William McArthur Bridge
entry onto the trail from Route 9 was nice, with the finest bathroom one can find in the woods on the trail head, complete with toilet paper. And then the William McArthur bridge takes you across the little river and into the forest, with a more gentle incline uphill compared against the entry directly south of Route 9, with the brutal rocky incline. This may be the nicest stretch of the trail I have encountered so far, where the entry was the biggest incline and the rest was a walk on the mountain ridge, between two lookout points, Porcupine and Little Pond, both of which provide green mountain views through peek holes through the trees. I saw maybe twenty people on the trails today, all with big packs, AT and LT thru-hikers and long distance section hikers. Two older men were spending two weeks on the LT. I lunched with two AT thru-hikers, 6-Legs and Big-
Saw very camouflaged frogs of different colors
O. It was 6-Legs’ birthday, he was thirty two. His trail name came from the fact that he had a dog with him, packing dog food was his biggest weight to carry. I saw another dog later, so three total on the trail. He had quit his job in insurance to hike for month, he started in Virginia on April 15th.

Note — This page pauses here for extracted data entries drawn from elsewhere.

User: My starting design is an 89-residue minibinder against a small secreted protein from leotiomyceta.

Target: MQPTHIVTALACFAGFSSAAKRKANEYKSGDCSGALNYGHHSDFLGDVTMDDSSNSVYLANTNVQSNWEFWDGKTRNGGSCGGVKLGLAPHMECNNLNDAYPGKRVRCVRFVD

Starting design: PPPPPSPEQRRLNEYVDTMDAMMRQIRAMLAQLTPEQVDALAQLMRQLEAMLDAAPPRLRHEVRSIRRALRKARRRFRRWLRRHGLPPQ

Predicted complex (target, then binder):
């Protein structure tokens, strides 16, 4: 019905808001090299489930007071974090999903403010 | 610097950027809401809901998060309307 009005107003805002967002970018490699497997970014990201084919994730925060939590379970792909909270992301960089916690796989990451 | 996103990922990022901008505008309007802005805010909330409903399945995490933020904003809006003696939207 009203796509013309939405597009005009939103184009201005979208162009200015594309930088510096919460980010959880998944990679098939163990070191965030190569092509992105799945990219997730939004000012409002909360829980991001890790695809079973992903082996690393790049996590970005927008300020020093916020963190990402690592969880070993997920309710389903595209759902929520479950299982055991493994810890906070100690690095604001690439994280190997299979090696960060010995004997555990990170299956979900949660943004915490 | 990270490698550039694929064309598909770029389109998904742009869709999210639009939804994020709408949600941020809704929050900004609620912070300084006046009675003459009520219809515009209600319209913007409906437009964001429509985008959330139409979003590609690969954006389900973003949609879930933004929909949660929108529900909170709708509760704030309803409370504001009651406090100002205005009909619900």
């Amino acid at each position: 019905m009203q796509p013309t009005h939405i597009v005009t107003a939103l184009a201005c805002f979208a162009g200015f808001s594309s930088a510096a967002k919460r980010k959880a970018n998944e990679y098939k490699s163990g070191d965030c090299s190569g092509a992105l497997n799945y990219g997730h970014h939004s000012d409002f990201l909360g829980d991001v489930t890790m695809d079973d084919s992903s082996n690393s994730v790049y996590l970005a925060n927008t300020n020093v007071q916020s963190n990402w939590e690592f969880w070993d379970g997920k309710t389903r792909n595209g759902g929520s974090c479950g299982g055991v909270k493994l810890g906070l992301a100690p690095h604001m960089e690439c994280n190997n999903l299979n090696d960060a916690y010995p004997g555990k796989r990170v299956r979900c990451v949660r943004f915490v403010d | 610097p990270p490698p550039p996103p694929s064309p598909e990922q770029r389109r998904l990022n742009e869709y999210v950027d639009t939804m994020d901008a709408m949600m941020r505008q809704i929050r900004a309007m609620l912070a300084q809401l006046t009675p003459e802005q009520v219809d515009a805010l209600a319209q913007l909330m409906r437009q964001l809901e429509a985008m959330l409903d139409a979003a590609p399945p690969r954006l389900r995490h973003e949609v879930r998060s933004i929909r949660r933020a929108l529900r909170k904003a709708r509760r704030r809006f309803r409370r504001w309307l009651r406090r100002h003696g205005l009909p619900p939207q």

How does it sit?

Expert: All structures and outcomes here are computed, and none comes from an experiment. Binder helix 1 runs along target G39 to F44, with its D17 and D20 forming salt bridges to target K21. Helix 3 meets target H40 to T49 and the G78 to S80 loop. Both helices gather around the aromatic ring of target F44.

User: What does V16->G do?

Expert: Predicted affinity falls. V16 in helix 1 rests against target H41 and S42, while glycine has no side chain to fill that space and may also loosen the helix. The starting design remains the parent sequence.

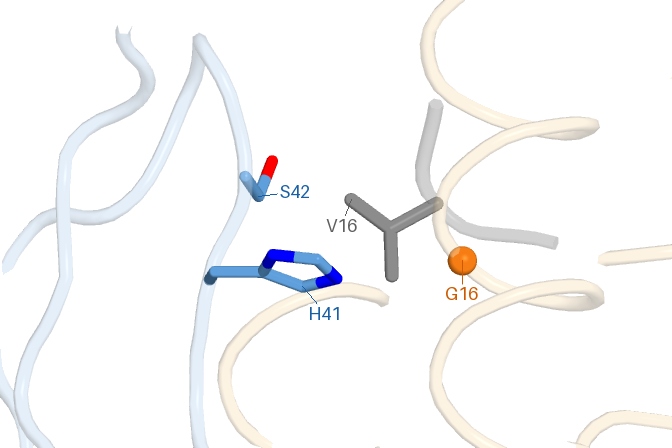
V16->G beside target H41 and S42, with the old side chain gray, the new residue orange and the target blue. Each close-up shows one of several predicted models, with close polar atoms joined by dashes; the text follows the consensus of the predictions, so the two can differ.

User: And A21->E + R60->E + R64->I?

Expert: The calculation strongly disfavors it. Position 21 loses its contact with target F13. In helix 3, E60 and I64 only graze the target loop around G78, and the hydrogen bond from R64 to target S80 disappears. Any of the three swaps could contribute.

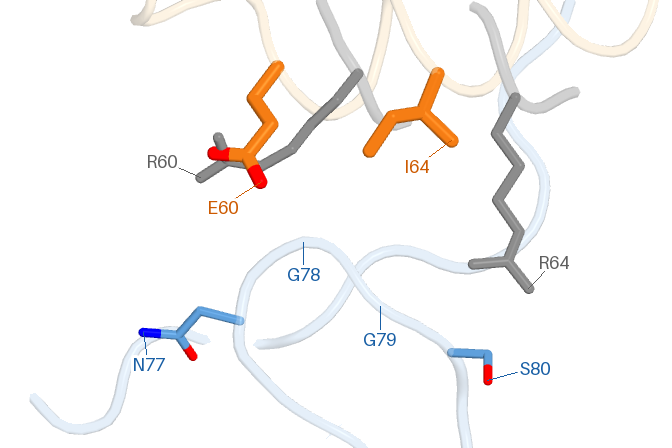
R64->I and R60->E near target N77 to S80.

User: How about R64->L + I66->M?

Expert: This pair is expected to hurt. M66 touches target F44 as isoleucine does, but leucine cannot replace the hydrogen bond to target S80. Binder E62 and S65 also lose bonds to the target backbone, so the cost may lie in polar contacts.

After this trail, he was going to move out west, which he defined liberally (including Denver), and he wants to work in a nature oriented industry. Big-O was the second Asian guy I saw on the trail. We had lunch together on the Little Pond Lookout before they headed on the trail, where they hoped to be in Manchester in another day or two. Soon after, I saw the first black woman on the trail, solo. The walk back became warmer and I was tired, even though the temperature wasn’t suppose to be much above eighty today. I stopped at the shelter 1.4 miles north of Route 9 and it was peacefully off the trail and deserted, so I had the place to myself. The descent was more difficult than the assent, and I was annoyed and tired, wondering why I was putting myself through this Long Trail journey, which seemed impossible in my condition of being alone and dependent on car parking, and having to do the trail twice, once up and once back, unwilling to spend the night and carry gear. It would be impossible to compete at this point, or it would take years. I didn’t find the connector trail to Little Pond, which I was counting on for my next parking spot. I basically decided to give up on hiking The Long Trail completely, and to focus on other more doable trails, preferably loops. After getting to my car at 3:30, after starting at 7:15am, I was exhausted. But I still drove to Little Pond, with hopes of maybe finding that connector trail. Instead, I found a fun jeep road, which got some good mud on the jeep and was fun for me. Maybe I’ll switch to the day hiking Vermont book and focus on some mountain peak day hikes instead.